Tal y cómo explica Carlos Alberto Montaner en su Anatomía del terror (La Ilustración Liberal, 1999), la policía política cubana, a cuyo diseño y adiestramiento contribuyó sustancialmente la brutal Stasi, policía política de Alemania del Este, tomó de los nazis un elemento represor que no existía en los demás países comunistas: los Comités de Defensa de la Revolución.

En ellos, el Estado comunista castrista, a la manera soviética, creó las instituciones adecuadas para mantener el control de la sociedad: en cada calle y en cada barrio se instalaban Comités de Defensa de la Revolución, que son organismos dedicados a la vigilancia de todos los vecinos, acompañados por milicias populares y una fortísima presencia de la Seguridad del Estado, la temida policía política. Son los encargados de vigilar y perseguir a los disidentes cubanos. Sus víctimas predilectas son Las Damas de Blanco, y opositores que existen a lo largo de toda la isla.



El CDR es la unidad básica de la represión en Cuba. Es una célula de espionaje manejada por el Ministerio del Interior y existen en la Isla, literalmente, varios millares. Hay uno en cada calle. Los CDR, además de mantener la «pureza ideológica» de la sociedad mediante el adoctrinamiento de unos ciudadanos obligados a examinar y asimilar los puntos de vista oficiales que adopta el gobierno en todos los órdenes de la existencia, tienen la misión de controlar la vida de todos los ciudadanos. Quiénes viven en una casa, quiénes visitan, qué creencias religiosas sostienen, qué cartas se reciben y de dónde, cómo se expresan con relación a la revolución y a sus líderes, si poseen familiares desafectos o exiliados, o si se trata de revolucionarios ejemplares. Tampoco es inconveniente averiguar quién se acuesta con quién, o cuáles son las preferencias sexuales de los vecinos, o sus hábitos sociales, incluidas las comidas de que se alimentan –muchas de ellas «ilegales», como ocurre con los mariscos o la carne de res–, delatada por las sobras que colocan en los paquetes de basura, porque nunca se sabe cómo los organismos de inteligencia pueden utilizar esa información «sensible».

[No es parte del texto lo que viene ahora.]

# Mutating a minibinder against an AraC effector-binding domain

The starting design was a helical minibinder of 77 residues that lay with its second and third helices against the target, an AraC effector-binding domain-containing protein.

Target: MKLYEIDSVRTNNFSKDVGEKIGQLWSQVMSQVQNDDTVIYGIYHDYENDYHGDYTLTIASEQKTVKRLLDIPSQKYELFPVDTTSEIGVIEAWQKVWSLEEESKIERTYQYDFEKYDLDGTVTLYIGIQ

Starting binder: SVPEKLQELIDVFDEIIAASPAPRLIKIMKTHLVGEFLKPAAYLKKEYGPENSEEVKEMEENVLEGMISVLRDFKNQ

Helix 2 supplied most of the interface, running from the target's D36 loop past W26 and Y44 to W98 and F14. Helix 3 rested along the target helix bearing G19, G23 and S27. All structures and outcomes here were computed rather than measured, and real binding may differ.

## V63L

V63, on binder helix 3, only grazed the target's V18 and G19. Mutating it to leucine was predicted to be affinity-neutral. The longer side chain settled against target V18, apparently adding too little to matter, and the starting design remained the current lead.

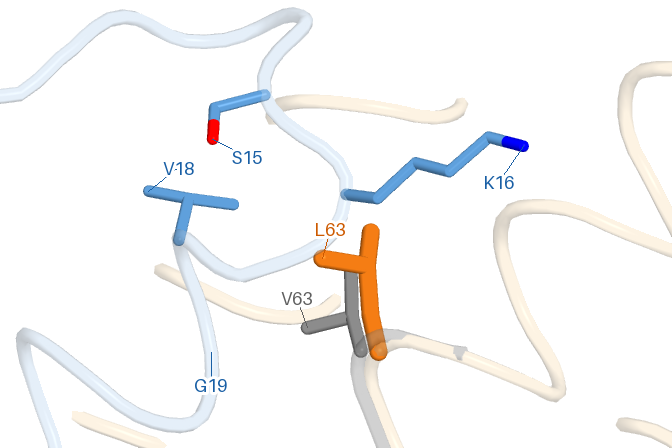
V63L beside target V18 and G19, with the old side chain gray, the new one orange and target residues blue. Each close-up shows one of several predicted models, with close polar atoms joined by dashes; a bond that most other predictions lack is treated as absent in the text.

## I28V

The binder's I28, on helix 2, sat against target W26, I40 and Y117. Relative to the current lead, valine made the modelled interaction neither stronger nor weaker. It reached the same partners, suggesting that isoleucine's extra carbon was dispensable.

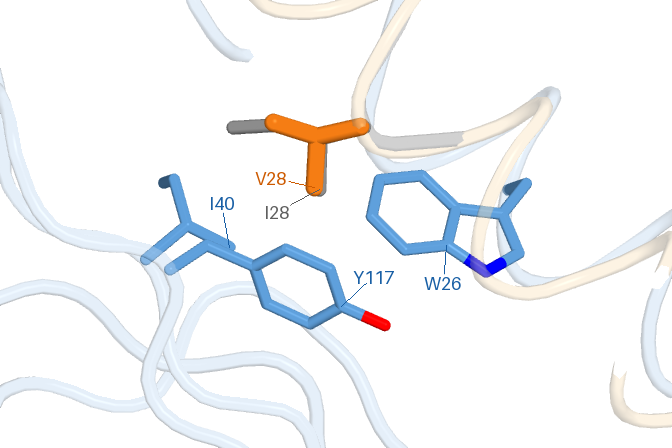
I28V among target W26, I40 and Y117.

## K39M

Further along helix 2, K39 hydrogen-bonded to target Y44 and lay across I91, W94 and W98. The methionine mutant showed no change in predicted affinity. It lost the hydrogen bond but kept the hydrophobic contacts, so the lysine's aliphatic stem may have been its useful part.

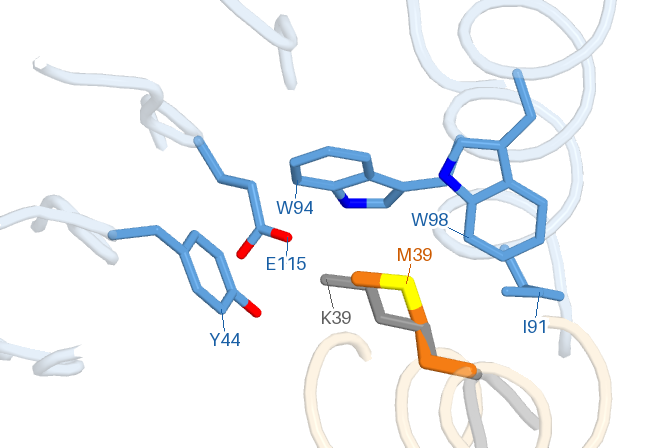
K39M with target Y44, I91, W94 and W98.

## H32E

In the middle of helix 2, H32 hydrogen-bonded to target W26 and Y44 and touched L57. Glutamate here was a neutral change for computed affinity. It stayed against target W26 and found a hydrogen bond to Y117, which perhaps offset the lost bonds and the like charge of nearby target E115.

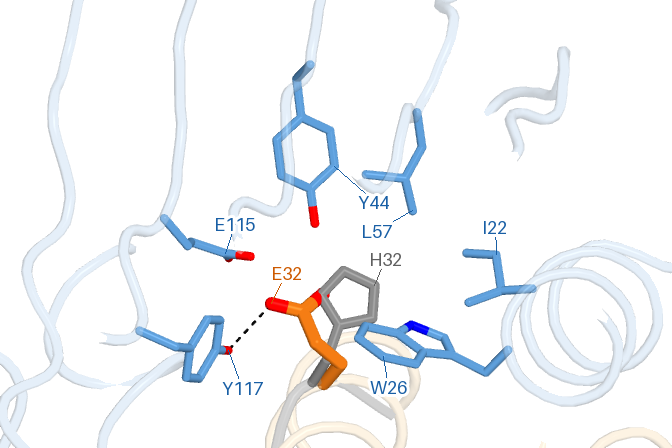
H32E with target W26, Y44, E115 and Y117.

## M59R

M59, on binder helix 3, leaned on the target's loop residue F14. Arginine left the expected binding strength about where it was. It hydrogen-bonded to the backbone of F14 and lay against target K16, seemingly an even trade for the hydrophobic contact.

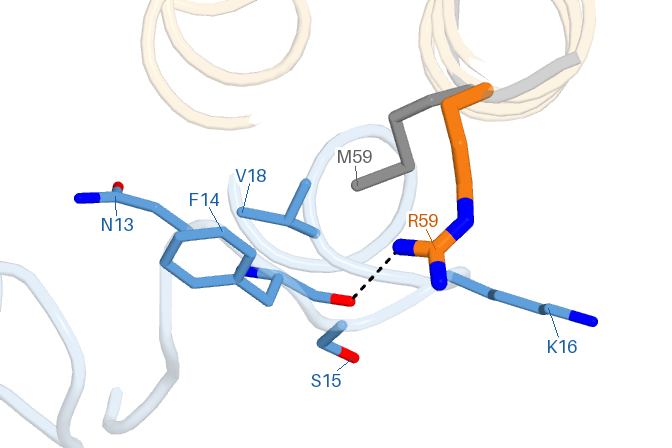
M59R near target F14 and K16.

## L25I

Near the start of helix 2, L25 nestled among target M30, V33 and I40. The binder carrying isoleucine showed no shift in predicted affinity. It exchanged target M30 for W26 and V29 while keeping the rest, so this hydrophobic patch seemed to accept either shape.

Tampoco fue un invento de Fidel como algunos puensan. Grupos paraestatales con millones de integrantes surgieron dentro del fascismo alemán e italiano. Hitler creó las SA, fuerzas de asalto con cuatro millones de miembros que lo mismo salían a la calle a golpear a los que no estuvieran de acuerdo con el Führer que romper las vidrieras de los negocios judíos como sucedió en la noche de los cristales rotos”,

En Italia, Mussolini organizó las Camisas Negras, donde se juntaban ex militares y delincuentes. Ese fue el embrión de los CDR, las Asociaciones de Combatientes y otras agrupaciones aparentemente civiles instauradas por el gobierno cubano. Hace rato que los CDR dejaron de cumplir su objetivo. Se mantienen exclusivamente para vigilar a los desafectos del sistema y la actualización de los residentes en una cuadra mediante un registro de direcciones”.

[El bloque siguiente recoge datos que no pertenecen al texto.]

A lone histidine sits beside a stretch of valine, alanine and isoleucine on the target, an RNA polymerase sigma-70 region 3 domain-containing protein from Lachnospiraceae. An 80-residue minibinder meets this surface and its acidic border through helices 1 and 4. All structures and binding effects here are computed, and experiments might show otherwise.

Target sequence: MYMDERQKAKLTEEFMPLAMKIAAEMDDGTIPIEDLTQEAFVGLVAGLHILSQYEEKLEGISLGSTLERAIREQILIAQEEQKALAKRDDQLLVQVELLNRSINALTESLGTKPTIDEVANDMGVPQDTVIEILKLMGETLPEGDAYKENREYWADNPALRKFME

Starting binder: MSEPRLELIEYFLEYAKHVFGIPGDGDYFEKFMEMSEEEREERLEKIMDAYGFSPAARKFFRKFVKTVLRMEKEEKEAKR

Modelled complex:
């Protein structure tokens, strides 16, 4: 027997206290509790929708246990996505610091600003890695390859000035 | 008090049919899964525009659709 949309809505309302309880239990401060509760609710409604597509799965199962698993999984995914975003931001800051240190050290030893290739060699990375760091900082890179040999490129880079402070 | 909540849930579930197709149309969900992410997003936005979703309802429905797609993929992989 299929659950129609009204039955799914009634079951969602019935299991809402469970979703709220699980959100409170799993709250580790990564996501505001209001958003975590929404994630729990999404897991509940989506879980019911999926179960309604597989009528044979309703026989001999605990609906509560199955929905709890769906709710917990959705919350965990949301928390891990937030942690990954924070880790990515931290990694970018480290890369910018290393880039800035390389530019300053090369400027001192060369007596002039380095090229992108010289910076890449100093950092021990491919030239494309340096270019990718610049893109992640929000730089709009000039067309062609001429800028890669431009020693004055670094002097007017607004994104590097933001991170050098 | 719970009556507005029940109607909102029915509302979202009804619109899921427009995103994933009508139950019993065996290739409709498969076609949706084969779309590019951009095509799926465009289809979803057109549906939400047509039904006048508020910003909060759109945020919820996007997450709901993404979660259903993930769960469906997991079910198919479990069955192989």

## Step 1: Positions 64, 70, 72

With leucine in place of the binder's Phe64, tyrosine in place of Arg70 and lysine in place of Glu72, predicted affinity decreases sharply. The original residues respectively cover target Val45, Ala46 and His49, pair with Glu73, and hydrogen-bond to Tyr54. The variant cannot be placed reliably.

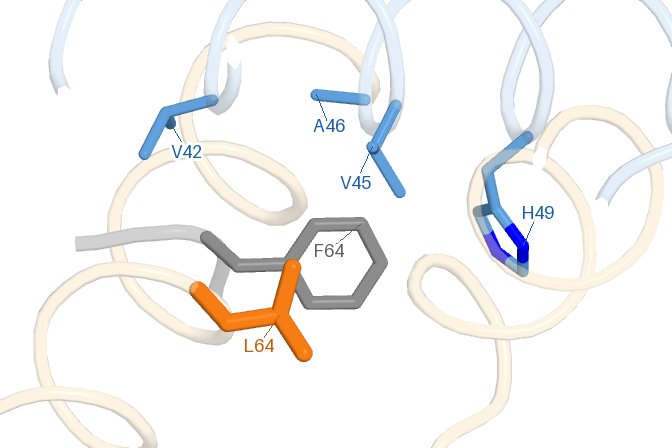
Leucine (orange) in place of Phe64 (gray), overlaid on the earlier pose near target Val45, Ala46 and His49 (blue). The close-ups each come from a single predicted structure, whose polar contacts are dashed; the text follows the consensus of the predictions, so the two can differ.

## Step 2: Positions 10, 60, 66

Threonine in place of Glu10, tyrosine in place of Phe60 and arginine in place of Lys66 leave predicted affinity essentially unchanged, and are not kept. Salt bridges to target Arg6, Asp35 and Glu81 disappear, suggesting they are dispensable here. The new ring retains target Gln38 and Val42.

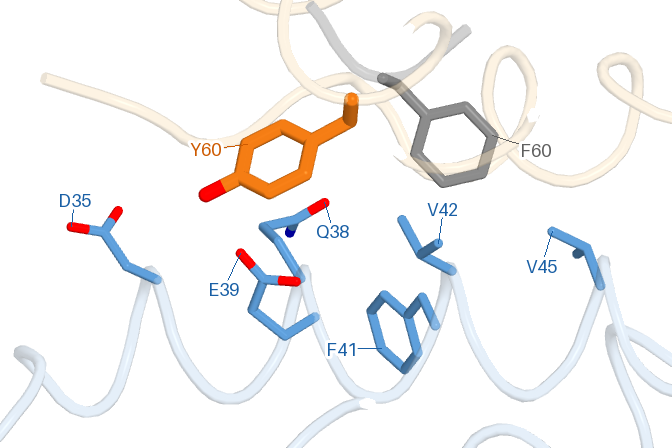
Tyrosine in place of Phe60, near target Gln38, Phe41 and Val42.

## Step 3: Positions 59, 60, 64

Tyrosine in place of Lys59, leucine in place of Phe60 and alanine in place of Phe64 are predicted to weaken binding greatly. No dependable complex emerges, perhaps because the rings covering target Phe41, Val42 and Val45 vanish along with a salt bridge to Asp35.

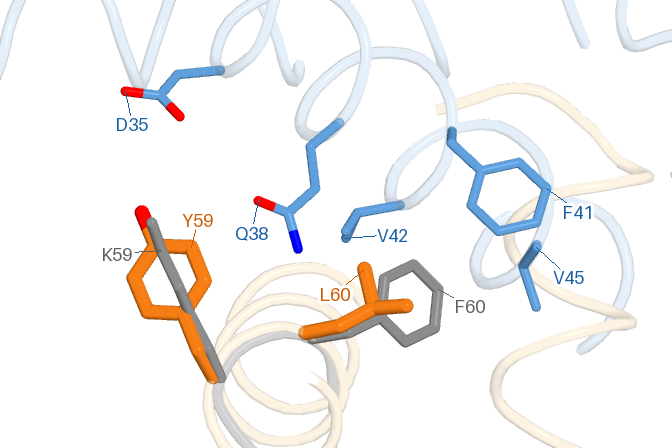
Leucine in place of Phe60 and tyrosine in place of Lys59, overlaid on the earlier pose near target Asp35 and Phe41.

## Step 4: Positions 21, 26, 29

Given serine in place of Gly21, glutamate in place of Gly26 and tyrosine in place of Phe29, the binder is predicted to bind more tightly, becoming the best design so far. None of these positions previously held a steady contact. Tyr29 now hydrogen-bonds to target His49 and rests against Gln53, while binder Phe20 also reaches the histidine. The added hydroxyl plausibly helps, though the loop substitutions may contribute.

La autocracia verde olivo exportó a Venezuela un remedo de los CDR, los llamados Colectivos, más violentos y perfeccionados. Esas fuerzas chavistas lo mismo disparan una ráfaga de AK-47 en una manifestación opositora que en los barrios de Caracas reparten alimentos prioritarios a través del CLAP (Comité Local de Abastecimiento y Producción), una versión de la libreta cubana de racionamiento, instaurada por Fidel Castro en marzo de 1962.

Sesenta años después, lo que queda de los CDR son las estructuras. En 5 de septiembre de 2020, el régimen designó al ex espía Gerardo Hernández Nordelo para reforzar el control social y la delación.

A Gerardo no le ha sido fácil conseguir a determinadas personas como informantes en cuadras y barrios, porque la mayoría de los cubanos actualmente no está para eso”.